- **Aim of the exercise**
Starting with the line containing "# Designing a" and going on through the line containing "16, 4: 499927992949200031005391007014994966994966997290496939", return the lines of the data below exactly, and only those.

====== Records to use ======

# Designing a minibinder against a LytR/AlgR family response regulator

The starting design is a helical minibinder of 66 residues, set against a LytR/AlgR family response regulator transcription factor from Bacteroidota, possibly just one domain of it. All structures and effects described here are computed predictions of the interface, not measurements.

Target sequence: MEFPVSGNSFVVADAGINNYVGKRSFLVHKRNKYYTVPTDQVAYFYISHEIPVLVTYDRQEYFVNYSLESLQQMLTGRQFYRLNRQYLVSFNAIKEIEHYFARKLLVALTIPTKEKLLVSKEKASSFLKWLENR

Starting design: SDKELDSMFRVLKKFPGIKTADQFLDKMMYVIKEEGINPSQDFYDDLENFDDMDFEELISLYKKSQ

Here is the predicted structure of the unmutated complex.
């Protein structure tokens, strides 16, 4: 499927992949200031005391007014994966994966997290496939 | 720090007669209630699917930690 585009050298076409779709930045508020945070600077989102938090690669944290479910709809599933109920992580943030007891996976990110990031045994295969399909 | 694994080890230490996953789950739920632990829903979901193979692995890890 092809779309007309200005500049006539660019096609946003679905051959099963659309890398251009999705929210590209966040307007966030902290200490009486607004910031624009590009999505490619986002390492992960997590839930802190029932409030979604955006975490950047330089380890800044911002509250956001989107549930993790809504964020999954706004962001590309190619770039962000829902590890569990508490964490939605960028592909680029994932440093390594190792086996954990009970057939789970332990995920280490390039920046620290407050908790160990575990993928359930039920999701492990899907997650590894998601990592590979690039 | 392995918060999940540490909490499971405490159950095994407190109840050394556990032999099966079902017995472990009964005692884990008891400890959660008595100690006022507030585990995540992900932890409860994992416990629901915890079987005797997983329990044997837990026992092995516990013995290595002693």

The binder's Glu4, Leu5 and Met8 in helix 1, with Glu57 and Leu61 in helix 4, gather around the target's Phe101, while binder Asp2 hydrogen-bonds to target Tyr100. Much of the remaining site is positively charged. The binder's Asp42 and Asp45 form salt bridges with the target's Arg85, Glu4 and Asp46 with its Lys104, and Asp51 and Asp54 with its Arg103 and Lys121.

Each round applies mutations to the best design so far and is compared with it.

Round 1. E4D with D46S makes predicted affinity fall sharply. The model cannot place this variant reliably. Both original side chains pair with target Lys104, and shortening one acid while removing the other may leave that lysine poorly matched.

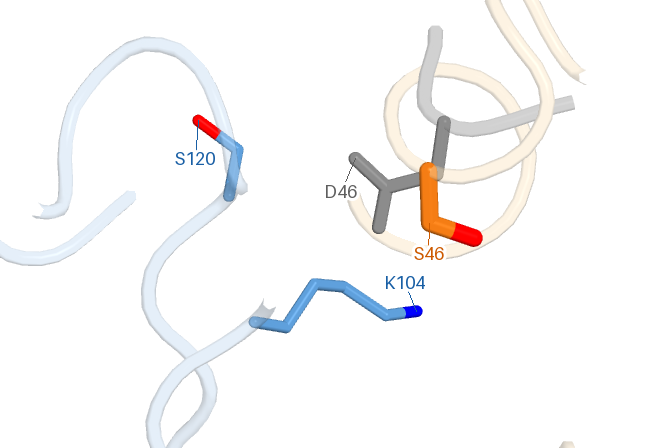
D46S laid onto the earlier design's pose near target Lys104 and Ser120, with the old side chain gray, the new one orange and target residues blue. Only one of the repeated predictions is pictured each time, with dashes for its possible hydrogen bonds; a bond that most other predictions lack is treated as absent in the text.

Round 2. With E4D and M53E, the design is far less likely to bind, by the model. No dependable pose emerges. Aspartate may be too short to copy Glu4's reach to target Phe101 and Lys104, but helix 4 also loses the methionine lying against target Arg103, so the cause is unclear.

======
====== Records to use ======

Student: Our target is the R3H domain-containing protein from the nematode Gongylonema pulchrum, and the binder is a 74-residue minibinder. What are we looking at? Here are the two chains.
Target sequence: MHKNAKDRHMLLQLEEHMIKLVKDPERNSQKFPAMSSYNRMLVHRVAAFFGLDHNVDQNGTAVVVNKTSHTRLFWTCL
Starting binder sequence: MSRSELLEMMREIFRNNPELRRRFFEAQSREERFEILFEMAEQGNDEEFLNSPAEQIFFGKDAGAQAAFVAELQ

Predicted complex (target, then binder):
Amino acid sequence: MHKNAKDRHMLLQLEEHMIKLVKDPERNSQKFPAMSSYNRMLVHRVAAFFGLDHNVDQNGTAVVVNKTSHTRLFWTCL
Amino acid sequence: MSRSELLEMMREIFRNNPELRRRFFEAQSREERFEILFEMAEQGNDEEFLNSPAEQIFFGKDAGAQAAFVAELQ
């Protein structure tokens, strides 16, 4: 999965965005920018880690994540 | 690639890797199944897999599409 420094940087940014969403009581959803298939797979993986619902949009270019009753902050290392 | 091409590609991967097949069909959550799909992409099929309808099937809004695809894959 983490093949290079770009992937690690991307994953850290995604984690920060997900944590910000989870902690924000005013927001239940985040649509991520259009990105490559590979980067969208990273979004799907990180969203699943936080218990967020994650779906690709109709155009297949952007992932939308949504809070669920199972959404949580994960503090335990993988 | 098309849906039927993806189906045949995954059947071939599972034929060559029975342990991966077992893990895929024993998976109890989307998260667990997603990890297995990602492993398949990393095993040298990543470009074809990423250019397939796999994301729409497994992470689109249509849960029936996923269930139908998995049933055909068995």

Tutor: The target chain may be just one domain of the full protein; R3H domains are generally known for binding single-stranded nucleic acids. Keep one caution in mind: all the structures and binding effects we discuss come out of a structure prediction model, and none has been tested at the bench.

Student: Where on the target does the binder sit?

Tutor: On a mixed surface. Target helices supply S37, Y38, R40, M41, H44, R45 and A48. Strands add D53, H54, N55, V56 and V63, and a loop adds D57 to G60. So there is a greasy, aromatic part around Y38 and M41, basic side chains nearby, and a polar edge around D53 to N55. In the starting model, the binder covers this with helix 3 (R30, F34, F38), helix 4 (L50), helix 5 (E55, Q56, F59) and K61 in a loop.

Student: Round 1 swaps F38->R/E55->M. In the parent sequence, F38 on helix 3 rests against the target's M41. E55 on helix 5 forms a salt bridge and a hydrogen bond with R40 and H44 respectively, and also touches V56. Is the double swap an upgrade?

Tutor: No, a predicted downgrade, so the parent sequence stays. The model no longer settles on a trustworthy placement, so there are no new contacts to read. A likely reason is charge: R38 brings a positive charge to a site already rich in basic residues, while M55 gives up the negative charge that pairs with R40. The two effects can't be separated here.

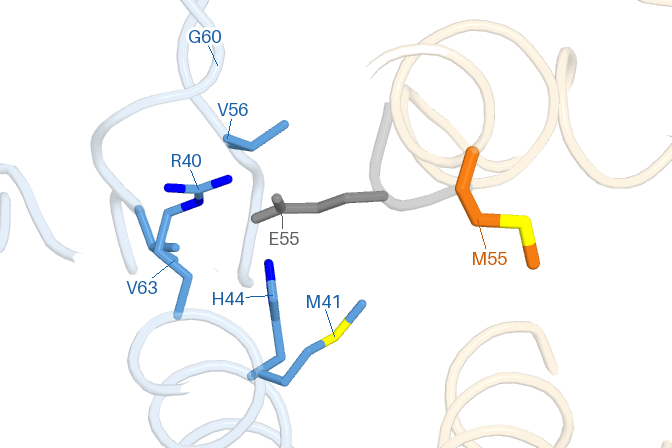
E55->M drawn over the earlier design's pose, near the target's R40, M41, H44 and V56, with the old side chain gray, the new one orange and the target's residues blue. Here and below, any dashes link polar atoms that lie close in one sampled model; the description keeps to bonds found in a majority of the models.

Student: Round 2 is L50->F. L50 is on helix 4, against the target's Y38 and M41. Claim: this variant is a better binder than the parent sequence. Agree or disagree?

======

- **Written solution**
# Designing a minibinder against a LytR/AlgR family response regulator

The starting design is a helical minibinder of 66 residues, set against a LytR/AlgR family response regulator transcription factor from Bacteroidota, possibly just one domain of it. All structures and effects described here are computed predictions of the interface, not measurements.

Target sequence: MEFPVSGNSFVVADAGINNYVGKRSFLVHKRNKYYTVPTDQVAYFYISHEIPVLVTYDRQEYFVNYSLESLQQMLTGRQFYRLNRQYLVSFNAIKEIEHYFARKLLVALTIPTKEKLLVSKEKASSFLKWLENR

Starting design: SDKELDSMFRVLKKFPGIKTADQFLDKMMYVIKEEGINPSQDFYDDLENFDDMDFEELISLYKKSQ

Here is the predicted structure of the unmutated complex.
């Protein structure tokens, strides 16, 4: 499927992949200031005391007014994966994966997290496939 | 720090007669209630699917930690 585009050298076409779709930045508020945070600077989102938090690669944290479910709809599933109920992580943030007891996976990110990031045994295969399909 | 694994080890230490996953789950739920632990829903979901193979692995890890 092809779309007309200005500049006539660019096609946003679905051959099963659309890398251009999705929210590209966040307007966030902290200490009486607004910031624009590009999505490619986002390492992960997590839930802190029932409030979604955006975490950047330089380890800044911002509250956001989107549930993790809504964020999954706004962001590309190619770039962000829902590890569990508490964490939605960028592909680029994932440093390594190792086996954990009970057939789970332990995920280490390039920046620290407050908790160990575990993928359930039920999701492990899907997650590894998601990592590979690039 | 392995918060999940540490909490499971405490159950095994407190109840050394556990032999099966079902017995472990009964005692884990008891400890959660008595100690006022507030585990995540992900932890409860994992416990629901915890079987005797997983329990044997837990026992092995516990013995290595002693």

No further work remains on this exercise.